Top of Data extract
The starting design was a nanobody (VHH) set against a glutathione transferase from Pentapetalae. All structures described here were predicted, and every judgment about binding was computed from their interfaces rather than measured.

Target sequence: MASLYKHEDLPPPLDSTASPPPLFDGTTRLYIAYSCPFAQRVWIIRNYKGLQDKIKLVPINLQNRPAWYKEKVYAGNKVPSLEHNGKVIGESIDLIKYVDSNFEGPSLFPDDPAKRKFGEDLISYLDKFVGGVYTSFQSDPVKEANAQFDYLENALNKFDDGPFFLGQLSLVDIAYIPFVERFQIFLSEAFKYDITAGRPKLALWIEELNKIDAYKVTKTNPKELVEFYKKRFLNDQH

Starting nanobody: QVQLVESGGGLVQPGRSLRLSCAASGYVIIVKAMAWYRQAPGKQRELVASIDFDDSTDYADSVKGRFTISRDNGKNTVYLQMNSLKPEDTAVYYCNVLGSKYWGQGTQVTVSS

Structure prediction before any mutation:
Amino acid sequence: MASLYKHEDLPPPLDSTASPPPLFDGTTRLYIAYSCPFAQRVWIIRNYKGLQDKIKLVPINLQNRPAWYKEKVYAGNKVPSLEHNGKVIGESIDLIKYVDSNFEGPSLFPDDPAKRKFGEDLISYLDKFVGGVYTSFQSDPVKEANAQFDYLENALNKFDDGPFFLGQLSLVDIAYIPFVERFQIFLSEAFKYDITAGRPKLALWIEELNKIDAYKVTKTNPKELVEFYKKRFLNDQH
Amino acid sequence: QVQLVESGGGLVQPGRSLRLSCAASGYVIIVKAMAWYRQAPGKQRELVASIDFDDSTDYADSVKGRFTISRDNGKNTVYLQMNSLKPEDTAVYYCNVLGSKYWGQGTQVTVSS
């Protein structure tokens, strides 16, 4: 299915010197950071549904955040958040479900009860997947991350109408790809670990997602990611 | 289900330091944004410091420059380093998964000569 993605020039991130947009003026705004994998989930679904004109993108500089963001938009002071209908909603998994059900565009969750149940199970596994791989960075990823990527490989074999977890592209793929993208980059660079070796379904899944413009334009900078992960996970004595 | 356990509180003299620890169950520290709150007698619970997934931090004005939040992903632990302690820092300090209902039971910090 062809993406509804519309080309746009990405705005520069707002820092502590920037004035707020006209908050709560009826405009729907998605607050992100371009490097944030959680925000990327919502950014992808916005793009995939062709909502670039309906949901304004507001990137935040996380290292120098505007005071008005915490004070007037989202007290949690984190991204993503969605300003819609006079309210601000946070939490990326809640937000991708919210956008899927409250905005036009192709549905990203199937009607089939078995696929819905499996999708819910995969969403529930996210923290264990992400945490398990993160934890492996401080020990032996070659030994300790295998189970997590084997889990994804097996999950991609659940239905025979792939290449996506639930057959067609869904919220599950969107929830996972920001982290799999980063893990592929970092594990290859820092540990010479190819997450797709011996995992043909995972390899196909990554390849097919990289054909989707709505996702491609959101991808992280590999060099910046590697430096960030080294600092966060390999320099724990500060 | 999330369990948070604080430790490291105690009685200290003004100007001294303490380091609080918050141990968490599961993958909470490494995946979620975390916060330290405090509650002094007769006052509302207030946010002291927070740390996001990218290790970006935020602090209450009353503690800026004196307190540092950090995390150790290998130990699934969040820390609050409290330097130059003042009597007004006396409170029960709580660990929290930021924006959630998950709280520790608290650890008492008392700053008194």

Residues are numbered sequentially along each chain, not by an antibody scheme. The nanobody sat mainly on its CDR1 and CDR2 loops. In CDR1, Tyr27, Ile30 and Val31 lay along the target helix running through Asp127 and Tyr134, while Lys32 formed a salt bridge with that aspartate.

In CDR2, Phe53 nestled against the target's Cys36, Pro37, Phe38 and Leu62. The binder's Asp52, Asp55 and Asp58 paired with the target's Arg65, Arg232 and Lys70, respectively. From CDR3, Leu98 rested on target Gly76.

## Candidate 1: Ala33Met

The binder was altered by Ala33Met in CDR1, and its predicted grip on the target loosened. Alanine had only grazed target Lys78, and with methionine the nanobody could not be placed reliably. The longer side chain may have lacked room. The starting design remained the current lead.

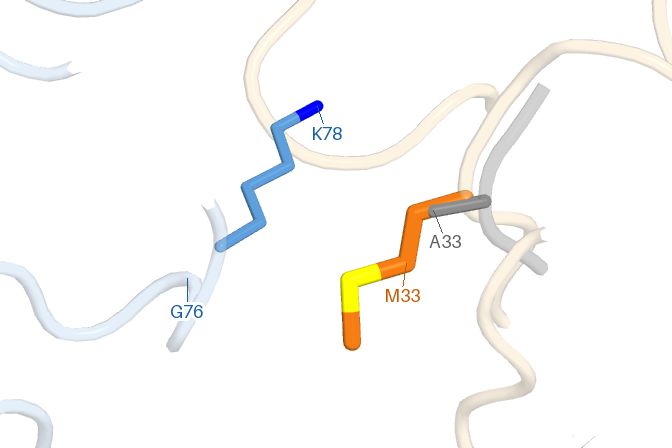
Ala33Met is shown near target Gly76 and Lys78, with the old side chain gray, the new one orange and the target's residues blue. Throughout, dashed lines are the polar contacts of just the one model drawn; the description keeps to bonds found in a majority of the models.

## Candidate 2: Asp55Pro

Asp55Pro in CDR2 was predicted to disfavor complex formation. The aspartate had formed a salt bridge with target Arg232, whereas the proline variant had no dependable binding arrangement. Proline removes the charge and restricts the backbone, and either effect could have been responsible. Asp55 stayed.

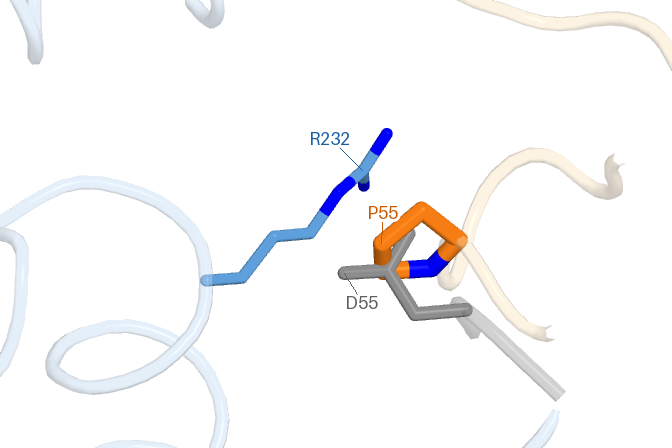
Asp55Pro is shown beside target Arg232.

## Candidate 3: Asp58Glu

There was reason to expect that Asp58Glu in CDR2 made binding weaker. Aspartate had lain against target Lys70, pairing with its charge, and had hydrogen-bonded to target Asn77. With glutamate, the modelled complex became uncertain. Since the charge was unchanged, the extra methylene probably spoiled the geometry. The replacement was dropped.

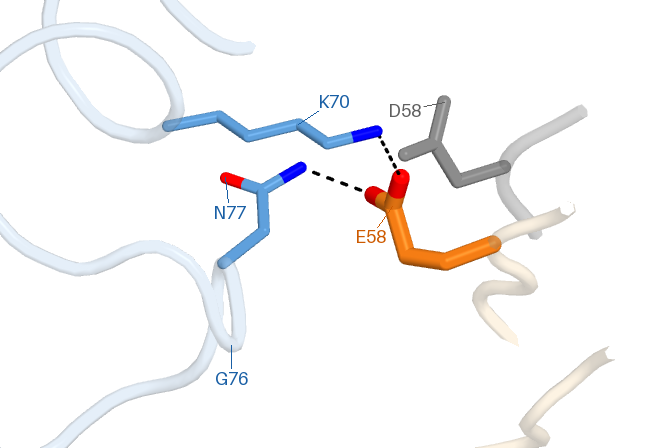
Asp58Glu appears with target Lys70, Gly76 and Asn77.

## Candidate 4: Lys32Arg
Bottom of Data extract
Exercise brief >> Print, without pictures, exactly the lines from the one containing "Asp55Pro is shown beside target Arg232." through the final line of the records above.

Task solution >>
Asp55Pro is shown beside target Arg232.

## Candidate 3: Asp58Glu

There was reason to expect that Asp58Glu in CDR2 made binding weaker. Aspartate had lain against target Lys70, pairing with its charge, and had hydrogen-bonded to target Asn77. With glutamate, the modelled complex became uncertain. Since the charge was unchanged, the extra methylene probably spoiled the geometry. The replacement was dropped.

Asp58Glu appears with target Lys70, Gly76 and Asn77.

## Candidate 4: Lys32Arg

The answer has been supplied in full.